Exact reproduction required: the lines below from the line with "Phe102Tyr and Glu100Asp" to the line with "## Round 3: Ser54Asp and Leu55Asn", both ends included, and no others.

======== Source material ========

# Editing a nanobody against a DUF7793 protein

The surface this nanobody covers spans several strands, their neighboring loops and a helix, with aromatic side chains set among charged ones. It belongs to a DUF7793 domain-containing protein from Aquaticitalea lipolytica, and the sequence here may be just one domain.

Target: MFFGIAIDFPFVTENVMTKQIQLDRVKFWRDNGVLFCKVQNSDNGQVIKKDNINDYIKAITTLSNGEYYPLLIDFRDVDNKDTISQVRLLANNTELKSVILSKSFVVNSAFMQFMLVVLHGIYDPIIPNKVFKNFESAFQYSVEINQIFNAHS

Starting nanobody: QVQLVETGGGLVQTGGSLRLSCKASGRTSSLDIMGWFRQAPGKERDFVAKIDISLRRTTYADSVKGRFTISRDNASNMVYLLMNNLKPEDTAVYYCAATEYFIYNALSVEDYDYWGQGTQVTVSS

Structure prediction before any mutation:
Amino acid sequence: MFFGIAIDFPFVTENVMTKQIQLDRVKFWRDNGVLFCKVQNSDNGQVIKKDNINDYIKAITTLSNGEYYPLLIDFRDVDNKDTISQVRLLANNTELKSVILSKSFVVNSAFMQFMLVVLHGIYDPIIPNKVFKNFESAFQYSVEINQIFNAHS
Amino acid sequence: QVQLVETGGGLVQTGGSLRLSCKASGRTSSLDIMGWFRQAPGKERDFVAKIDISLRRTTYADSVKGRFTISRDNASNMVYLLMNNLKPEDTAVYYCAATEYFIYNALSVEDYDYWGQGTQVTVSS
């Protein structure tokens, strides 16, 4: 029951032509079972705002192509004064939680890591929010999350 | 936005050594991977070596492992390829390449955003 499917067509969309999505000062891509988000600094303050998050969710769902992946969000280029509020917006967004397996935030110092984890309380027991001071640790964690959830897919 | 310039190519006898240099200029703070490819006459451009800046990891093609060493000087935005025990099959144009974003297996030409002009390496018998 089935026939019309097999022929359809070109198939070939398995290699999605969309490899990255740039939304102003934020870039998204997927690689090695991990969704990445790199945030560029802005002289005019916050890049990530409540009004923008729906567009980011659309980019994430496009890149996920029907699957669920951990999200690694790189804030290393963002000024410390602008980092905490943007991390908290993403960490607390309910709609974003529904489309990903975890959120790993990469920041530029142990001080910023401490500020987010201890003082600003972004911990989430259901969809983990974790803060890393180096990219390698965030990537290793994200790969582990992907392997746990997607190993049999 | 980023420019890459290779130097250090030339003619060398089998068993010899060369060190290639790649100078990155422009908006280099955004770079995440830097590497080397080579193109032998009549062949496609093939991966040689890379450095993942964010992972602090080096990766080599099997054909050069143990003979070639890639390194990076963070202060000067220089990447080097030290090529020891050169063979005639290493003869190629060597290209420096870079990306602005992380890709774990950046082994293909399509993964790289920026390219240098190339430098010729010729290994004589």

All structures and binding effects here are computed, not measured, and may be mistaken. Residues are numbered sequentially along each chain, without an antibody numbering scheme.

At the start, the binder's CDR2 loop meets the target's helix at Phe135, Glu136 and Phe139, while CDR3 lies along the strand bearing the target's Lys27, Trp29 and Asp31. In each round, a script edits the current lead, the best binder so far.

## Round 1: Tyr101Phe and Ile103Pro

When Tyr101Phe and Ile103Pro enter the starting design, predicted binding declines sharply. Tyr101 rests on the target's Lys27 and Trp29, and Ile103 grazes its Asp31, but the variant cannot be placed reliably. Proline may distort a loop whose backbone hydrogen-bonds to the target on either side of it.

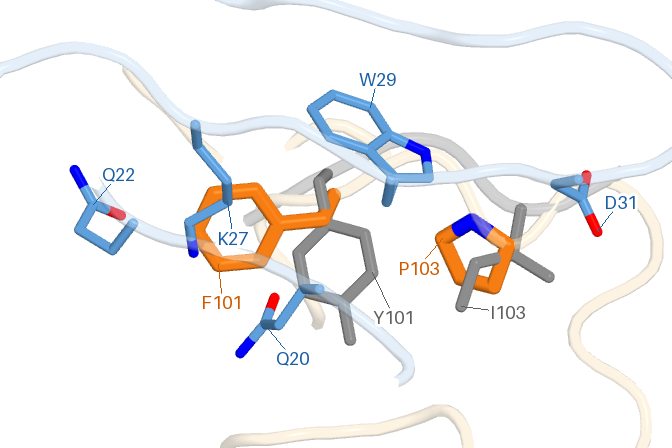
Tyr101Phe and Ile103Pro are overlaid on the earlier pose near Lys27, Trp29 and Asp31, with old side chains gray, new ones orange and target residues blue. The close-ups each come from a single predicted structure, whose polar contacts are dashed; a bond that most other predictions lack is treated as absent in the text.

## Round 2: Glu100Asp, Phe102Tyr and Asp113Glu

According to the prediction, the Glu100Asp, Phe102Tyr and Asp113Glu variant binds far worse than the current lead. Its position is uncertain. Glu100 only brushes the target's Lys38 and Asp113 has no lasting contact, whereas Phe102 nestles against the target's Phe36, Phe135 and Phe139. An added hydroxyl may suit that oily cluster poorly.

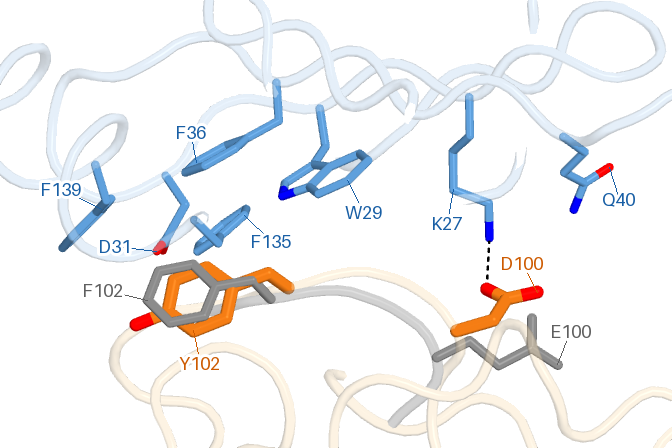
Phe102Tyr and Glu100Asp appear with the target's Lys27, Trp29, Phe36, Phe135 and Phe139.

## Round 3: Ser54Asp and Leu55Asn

========
======== Source material ========

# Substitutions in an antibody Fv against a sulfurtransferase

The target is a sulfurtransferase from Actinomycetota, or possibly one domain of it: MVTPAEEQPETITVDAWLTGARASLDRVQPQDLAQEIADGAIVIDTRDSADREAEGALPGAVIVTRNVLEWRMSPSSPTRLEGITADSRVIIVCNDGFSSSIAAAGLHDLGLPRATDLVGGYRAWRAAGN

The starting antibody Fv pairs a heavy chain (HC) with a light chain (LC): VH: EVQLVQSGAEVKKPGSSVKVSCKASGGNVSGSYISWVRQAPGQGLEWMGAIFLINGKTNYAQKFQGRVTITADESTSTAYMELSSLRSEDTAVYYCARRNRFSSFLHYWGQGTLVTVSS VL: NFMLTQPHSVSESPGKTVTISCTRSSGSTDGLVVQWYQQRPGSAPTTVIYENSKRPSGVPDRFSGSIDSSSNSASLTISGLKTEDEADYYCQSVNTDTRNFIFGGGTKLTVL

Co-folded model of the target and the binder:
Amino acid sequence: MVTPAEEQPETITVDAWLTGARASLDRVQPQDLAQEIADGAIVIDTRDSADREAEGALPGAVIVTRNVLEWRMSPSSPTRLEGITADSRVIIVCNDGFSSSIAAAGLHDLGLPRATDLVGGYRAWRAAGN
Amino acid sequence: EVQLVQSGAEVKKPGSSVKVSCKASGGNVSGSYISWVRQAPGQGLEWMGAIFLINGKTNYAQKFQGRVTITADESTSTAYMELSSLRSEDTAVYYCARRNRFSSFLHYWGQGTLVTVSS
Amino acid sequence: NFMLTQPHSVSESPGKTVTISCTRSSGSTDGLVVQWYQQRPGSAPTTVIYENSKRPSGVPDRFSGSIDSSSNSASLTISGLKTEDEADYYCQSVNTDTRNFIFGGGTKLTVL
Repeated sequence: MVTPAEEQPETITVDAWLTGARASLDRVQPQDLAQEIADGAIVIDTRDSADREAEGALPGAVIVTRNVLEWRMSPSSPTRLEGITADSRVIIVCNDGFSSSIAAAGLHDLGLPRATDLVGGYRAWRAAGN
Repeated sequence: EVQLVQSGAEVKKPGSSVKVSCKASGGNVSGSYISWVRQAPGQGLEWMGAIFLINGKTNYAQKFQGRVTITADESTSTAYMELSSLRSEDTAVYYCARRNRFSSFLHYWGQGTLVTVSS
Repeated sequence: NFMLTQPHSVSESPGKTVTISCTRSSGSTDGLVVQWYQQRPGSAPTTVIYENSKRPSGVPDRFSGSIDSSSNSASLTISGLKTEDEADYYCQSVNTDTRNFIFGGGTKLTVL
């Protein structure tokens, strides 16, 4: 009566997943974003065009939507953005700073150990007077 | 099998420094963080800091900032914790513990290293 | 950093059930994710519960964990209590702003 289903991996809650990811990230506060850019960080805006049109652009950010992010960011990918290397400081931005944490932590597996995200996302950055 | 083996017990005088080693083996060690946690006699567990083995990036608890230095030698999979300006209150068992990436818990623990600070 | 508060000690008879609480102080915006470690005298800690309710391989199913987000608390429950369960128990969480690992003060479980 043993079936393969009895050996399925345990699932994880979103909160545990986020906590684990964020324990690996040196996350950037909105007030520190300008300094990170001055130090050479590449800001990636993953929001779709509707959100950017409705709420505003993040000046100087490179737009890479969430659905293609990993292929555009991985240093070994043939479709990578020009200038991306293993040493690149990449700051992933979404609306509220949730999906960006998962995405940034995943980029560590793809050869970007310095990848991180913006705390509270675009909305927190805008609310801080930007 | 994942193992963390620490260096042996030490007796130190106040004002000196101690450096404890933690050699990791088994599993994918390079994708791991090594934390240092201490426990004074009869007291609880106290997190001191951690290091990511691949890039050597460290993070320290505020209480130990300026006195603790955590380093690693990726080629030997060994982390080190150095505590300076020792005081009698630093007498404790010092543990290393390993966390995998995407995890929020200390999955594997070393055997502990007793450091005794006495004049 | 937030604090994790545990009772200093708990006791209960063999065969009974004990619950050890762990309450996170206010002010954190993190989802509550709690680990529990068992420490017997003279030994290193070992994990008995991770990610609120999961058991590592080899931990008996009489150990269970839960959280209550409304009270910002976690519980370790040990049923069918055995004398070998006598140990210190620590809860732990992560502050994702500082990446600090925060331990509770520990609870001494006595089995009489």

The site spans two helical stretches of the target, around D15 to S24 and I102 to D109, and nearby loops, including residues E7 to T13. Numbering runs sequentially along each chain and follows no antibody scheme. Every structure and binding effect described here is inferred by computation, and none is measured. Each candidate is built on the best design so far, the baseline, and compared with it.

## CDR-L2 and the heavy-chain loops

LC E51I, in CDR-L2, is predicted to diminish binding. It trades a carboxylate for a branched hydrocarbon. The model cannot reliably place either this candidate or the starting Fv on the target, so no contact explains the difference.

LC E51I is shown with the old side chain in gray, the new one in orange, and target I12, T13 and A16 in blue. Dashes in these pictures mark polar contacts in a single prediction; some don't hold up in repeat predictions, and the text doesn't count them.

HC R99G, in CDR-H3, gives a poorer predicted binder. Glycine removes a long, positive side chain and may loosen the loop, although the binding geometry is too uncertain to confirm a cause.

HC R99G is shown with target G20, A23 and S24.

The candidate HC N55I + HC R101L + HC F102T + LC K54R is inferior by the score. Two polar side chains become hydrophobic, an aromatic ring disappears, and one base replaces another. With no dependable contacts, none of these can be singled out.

========
======== Source material ========

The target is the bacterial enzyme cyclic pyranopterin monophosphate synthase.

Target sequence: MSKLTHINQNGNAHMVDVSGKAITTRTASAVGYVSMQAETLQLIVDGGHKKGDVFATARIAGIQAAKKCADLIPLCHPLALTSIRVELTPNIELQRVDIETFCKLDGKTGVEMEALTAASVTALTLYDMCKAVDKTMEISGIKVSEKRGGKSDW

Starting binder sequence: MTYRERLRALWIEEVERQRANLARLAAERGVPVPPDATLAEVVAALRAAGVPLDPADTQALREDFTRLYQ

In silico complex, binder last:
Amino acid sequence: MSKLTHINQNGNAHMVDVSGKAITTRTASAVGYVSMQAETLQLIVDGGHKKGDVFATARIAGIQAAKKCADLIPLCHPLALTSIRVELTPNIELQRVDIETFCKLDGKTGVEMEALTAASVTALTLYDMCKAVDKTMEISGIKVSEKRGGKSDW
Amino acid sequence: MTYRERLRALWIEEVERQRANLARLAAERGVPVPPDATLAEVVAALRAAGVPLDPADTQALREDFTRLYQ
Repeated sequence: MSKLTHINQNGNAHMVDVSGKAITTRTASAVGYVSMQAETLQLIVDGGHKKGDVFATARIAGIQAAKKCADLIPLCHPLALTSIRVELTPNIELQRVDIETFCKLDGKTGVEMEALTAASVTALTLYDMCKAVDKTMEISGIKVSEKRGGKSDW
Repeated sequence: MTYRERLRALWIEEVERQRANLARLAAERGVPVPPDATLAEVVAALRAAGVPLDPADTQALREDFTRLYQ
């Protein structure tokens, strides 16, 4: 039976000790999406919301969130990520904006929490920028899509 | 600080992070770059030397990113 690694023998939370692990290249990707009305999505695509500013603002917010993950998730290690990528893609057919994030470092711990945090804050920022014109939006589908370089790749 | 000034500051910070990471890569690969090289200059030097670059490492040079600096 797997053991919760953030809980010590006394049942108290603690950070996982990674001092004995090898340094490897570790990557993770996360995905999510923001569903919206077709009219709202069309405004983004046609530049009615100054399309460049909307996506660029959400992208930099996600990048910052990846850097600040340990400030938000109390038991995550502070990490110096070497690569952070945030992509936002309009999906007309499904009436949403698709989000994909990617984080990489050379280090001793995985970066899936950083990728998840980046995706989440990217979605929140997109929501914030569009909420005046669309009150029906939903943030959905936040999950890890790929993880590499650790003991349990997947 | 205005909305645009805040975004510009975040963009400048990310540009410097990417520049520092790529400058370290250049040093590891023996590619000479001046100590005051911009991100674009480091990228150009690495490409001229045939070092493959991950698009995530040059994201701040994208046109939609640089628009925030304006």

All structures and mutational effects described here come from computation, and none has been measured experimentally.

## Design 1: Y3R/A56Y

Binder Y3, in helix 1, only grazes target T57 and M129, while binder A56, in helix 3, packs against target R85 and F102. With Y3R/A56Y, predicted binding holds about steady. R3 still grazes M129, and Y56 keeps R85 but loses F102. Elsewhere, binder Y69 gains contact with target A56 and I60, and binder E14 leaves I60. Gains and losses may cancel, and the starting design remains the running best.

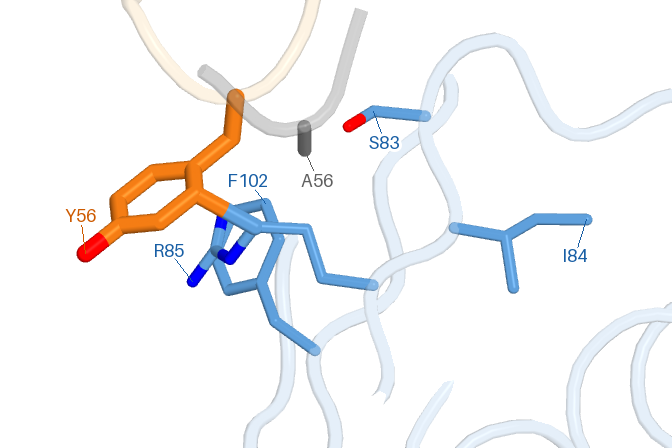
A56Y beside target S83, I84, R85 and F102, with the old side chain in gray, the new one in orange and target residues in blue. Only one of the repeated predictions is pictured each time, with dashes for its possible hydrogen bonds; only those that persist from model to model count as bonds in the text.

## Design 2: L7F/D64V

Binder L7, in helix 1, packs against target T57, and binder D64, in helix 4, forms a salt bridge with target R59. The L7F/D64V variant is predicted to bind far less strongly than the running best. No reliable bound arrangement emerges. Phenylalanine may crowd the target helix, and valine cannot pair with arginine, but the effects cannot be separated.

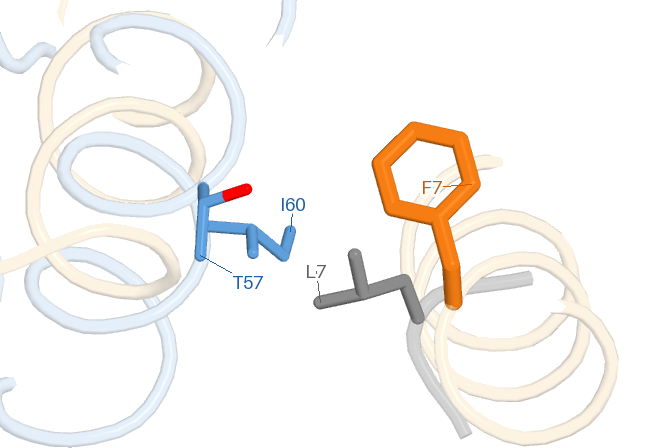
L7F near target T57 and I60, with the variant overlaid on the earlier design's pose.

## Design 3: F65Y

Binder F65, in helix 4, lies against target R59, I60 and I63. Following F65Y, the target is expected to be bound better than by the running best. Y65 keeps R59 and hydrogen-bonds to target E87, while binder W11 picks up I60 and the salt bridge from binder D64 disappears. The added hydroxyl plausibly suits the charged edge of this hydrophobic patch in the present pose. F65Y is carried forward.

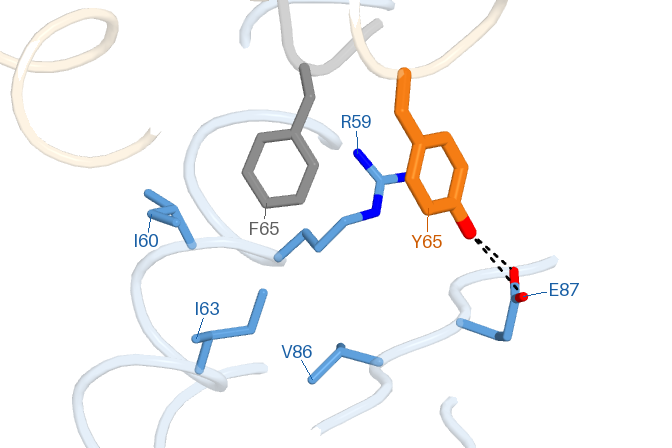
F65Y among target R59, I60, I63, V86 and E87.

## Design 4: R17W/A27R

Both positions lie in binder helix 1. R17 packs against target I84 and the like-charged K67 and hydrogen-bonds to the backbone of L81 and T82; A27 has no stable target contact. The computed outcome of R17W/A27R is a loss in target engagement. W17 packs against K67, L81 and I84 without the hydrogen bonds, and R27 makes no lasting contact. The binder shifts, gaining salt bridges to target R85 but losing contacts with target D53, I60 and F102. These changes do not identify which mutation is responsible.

========

▶ **Solution to this task**
Phe102Tyr and Glu100Asp appear with the target's Lys27, Trp29, Phe36, Phe135 and Phe139.

## Round 3: Ser54Asp and Leu55Asn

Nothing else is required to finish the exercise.